Thursday, September 01, 2005

Long Hidden Secret

EJ returns home from his week with GPa and Gma. He is now 7 years old and has been on his first plane trip to Battle Ground Regional Airport and back, all by himself. He is older and wiser than when he left.

BBdad and Danidoodle mom greet him at the airport. “We are so happy you are back. How was it? Did you have fun? What did you do?” On and on the happy couple bubbled, so pleased to have their little one return from his long week in the rainy Northwest.

As they drive home, father BB alertly discerns that something is different. There is a quiet, more mature, even perhaps somewhat sad little tyke here now.

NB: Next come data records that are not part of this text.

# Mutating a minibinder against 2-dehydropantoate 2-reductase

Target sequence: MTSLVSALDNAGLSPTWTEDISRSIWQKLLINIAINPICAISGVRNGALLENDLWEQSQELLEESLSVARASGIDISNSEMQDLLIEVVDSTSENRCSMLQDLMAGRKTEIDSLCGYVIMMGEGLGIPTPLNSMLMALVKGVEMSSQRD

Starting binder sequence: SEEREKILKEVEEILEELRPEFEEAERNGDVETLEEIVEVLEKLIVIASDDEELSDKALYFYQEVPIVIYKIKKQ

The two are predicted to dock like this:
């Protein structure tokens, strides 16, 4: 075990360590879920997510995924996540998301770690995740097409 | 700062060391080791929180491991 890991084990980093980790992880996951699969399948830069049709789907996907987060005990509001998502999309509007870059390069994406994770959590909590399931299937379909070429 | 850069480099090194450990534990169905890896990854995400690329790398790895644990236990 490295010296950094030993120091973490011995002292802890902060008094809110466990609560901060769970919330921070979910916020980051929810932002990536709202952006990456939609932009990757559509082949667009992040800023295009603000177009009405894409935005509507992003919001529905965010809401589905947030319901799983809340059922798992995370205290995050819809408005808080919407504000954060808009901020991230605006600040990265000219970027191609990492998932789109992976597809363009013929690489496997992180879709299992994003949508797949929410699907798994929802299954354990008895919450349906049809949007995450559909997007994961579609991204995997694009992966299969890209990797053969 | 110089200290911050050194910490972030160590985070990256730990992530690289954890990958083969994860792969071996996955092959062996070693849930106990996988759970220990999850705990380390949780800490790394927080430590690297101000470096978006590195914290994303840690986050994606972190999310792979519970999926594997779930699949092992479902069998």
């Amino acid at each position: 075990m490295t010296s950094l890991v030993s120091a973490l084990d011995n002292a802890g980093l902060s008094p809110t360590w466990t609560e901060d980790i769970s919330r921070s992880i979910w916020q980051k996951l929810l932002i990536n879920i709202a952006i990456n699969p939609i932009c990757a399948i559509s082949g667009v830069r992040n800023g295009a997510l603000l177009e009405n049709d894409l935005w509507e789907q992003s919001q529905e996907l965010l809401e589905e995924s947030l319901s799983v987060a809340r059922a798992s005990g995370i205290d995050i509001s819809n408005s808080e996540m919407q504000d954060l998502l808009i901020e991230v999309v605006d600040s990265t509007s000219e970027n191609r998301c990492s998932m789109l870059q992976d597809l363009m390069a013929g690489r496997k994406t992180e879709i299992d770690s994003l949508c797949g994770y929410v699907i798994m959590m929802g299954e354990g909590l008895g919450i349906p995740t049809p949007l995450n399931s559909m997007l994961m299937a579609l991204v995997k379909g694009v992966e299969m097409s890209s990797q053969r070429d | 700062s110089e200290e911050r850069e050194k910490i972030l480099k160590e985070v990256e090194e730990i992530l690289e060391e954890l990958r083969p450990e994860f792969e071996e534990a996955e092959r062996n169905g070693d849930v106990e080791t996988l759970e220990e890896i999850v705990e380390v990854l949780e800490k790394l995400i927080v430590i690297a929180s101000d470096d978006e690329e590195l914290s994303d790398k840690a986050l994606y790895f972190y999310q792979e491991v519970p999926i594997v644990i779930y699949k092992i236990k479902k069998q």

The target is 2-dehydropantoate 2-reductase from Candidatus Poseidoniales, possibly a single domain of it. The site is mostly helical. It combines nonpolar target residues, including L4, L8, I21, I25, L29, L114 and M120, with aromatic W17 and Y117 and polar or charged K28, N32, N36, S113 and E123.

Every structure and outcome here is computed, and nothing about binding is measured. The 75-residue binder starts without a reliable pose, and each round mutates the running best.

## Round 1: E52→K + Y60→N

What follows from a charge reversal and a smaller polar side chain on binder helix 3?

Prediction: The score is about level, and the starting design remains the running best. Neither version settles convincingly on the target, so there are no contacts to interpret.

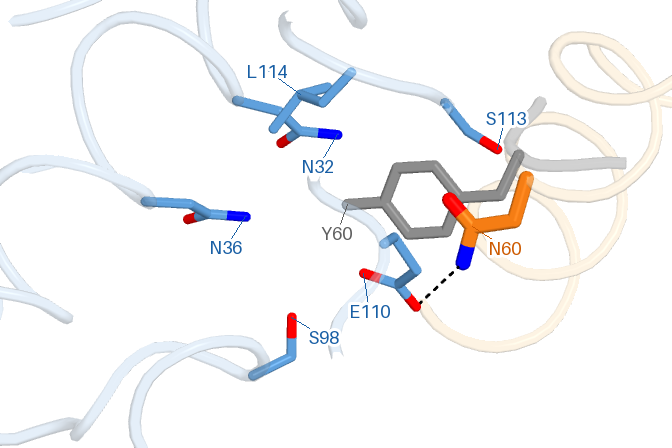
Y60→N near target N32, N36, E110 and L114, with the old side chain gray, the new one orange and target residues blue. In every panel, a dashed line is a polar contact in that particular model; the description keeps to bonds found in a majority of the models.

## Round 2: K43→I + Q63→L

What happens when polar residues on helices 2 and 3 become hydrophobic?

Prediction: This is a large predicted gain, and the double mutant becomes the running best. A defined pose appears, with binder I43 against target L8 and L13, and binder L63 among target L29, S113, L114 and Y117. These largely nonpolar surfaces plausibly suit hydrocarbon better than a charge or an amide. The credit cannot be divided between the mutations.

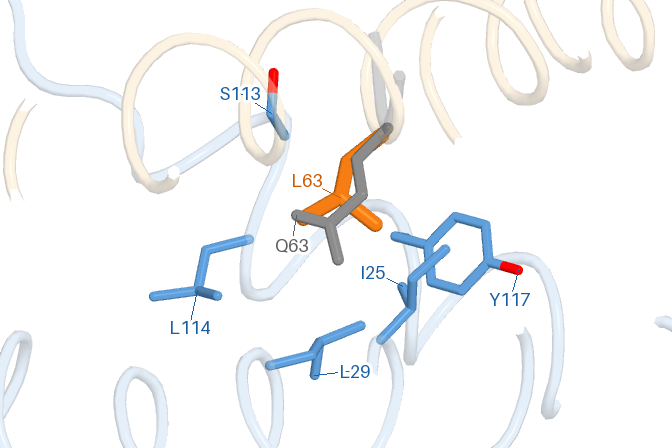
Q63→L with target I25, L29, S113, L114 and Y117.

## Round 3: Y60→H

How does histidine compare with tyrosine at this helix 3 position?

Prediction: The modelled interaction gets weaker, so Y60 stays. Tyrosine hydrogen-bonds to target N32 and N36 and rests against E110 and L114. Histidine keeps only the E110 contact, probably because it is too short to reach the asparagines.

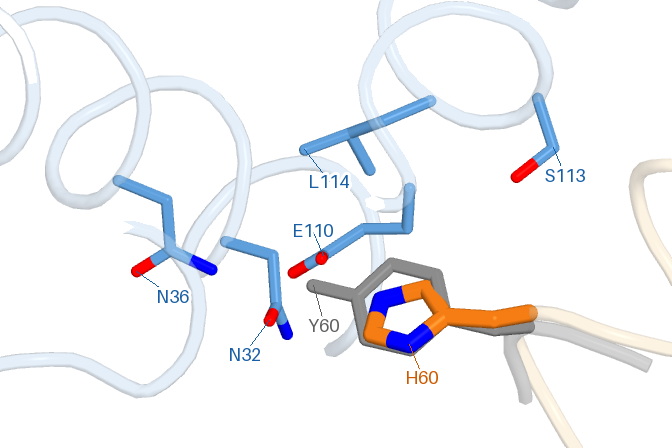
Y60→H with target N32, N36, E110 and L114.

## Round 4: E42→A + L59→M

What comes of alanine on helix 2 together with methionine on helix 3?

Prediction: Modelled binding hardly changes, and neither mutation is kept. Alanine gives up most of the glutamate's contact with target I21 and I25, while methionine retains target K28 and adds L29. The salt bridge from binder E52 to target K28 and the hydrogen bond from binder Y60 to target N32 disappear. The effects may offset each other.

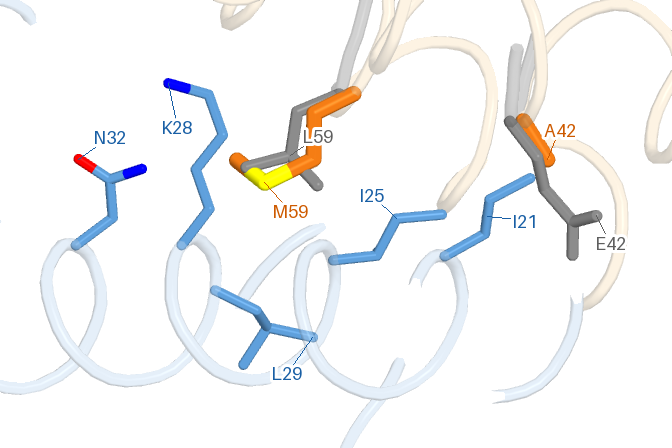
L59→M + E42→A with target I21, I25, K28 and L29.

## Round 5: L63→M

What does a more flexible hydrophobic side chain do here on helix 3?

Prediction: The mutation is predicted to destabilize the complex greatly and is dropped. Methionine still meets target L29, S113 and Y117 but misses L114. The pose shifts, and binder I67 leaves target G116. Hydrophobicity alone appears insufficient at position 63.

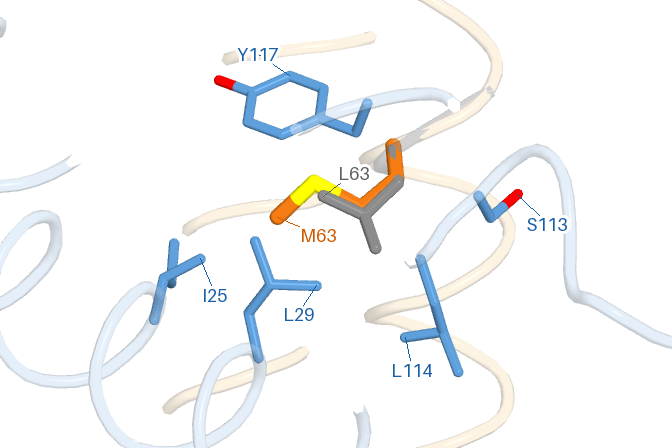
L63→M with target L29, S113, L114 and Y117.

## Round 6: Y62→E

So when they arrive home, the mom runs in the house to tend to the other siblings and the Liebe dog, and BB takes the moment to ask his little dude, “What’s up with you? Why are you so quiet?”

EJ says, “Nothing”, and then, “You never told me I was a twin and that I had a brother. Where is he now? What have you done with him?”

BB realizes he has a major problem here, starting with he has no clue what little dude is talking about. So after some deep introspection, he subtly asks, “What are you talking about?”

EJ sobs and then responds, “I went to work with Gpa, and there was this old picture on the wall of Gma and Gpa and me and BP! What did you do with my brother? Why did he look so strange?”

BB runs into house seeking help from the Danmother…”Help, what is he talking about? Twins, why don’t I know about this?”

“Oh, Silly, don’t you remember? That’s the picture of Gma holding him and Gpa holding the bowling pin dressed up like a baby. Here’s an old copy. Look here EJ, it was all a joke, your GMa Briggie cooked it up”….

And finally little EJ laughed and said…”Sure had me worried. I didn’t really want to go the gun club with Gpa. They treat them bowling pins kind of poorly.”